All sensory systems encode information about the external world through the activity of neurons in the primary sensory cortex. With the exception of olfaction, sensory neuronal signals are relayed through the thalamus to the primary sensory cortex and higher cognitive centers for processing and, ultimately, for perception. These neural representations of sensory input become increasingly abstract as they progress throughout the brain. Since organisms use the neural representations to make behavioral decisions, it is important to understand the representation and transformation of neural signals in the early stages of the sensory pathway. In this thesis, we investigate mechanisms of encoding that shape neural representations and transformations in the rat vibrissa system. We describe a thalamocortical transformation that is dependent on stimulus history, construct a functional model that predicts complex responses of cortical neurons, and elucidate differences in encoding properties between transient and steady-state cortical responses.

Rats actively explore the outside world using their vibrissae, and contact with features in the sensory environment induces complex temporal vibrissae deflection patterns. We found that the recorded response of cortical neurons to temporal patterns of vibrissa deflection was nonlinearly dependent on the stimulus history due to interactions between excitation and suppression.
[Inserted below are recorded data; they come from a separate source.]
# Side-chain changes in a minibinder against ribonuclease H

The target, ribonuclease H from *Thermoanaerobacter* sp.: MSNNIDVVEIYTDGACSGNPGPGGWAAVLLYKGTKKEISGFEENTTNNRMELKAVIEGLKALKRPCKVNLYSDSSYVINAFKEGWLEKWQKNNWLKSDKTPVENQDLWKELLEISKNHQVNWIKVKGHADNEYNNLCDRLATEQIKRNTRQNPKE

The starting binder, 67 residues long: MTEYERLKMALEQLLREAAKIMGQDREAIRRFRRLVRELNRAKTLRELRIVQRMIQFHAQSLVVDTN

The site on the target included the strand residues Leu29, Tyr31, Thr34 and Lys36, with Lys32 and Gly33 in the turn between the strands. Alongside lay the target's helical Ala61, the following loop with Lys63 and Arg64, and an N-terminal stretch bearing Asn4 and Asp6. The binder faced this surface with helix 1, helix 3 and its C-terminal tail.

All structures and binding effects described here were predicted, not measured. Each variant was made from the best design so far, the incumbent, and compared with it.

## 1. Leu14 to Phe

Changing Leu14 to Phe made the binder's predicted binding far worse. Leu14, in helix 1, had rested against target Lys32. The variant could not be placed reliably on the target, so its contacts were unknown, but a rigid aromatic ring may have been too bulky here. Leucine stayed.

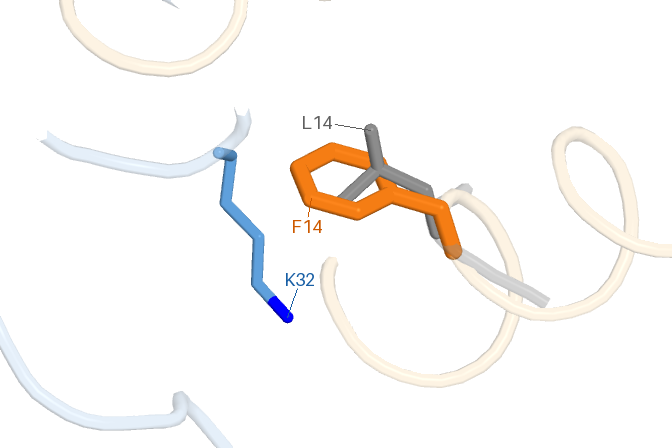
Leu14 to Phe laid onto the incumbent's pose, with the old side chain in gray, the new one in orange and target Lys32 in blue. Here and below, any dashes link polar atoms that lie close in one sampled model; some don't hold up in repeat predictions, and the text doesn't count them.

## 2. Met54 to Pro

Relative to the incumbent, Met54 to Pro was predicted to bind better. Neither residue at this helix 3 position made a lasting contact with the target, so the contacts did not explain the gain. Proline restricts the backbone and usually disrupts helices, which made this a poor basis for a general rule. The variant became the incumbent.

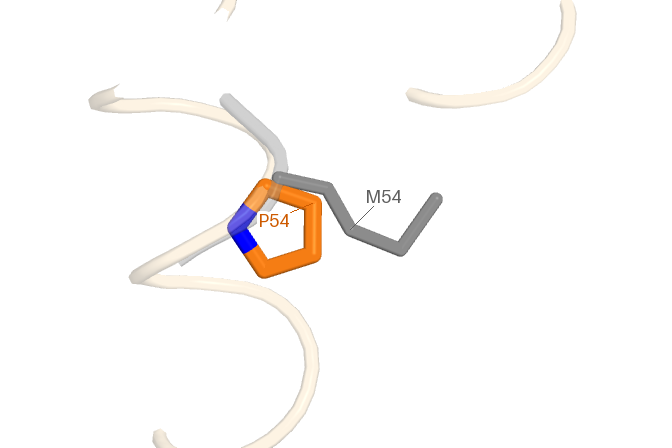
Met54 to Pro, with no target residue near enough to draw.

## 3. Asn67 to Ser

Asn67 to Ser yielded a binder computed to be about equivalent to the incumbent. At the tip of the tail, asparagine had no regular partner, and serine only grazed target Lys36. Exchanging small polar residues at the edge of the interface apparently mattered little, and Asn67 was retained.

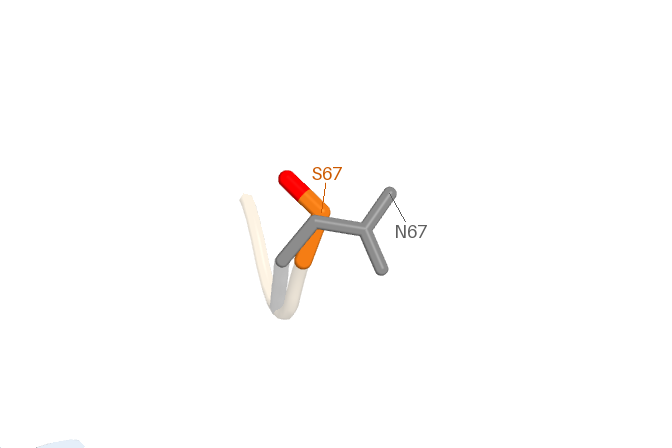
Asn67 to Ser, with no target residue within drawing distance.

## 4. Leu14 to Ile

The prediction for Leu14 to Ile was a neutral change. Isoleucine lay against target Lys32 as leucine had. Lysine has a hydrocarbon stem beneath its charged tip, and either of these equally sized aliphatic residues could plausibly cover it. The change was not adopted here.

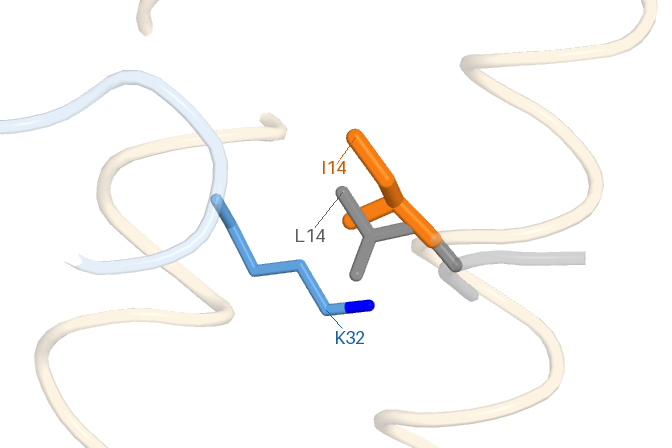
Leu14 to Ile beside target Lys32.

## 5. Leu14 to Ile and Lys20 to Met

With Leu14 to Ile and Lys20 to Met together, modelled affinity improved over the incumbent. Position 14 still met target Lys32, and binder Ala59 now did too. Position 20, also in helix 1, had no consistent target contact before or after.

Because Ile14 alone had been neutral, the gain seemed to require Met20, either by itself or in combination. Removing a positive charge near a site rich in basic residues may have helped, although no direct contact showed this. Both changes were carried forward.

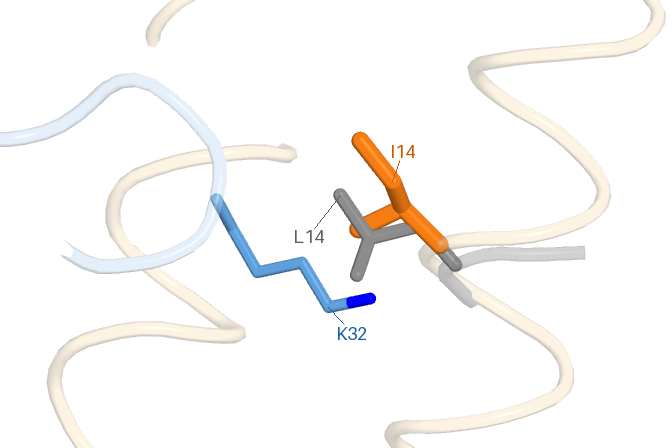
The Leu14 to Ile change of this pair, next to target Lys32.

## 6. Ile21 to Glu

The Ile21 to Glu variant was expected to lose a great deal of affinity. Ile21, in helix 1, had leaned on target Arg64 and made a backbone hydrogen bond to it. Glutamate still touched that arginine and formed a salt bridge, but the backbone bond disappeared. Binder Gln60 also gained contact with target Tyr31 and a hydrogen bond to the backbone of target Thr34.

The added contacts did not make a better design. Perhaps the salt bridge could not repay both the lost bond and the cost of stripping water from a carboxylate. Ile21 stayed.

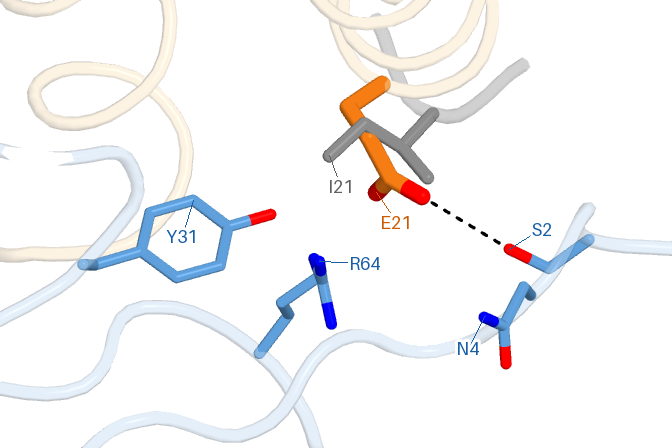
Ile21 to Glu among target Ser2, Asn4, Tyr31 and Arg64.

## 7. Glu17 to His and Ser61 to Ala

We constructed a functional model that predicted cortical activity in response to novel deflection patterns, based on the amount of suppression induced throughout a stimulus. By constructing a biophysical model of layer IV cortical circuitry, driven by recorded thalamic inputs, we found that the temporal precision of thalamic spikes was crucial for shaping cortical responses to transient stimuli. However, during adaptation to periodic deflection patterns, the cortical sensitivity to input precision decreased throughout the stimulus train and was lost at steady-state. Similarly, altering the initial state of the thalamocortical system strongly affected transient cortical responses, yet neurons reached the same steady-state adapted response. Although adaptation has significant effects on transient cortical activity, both transient and steady-state cortical adaptation dynamics were well characterized by our functional model. These results show that the interplay between cortical excitation and suppression dynamically shapes thalamic inputs into cortical responses that ultimately represent sensory features of the external world.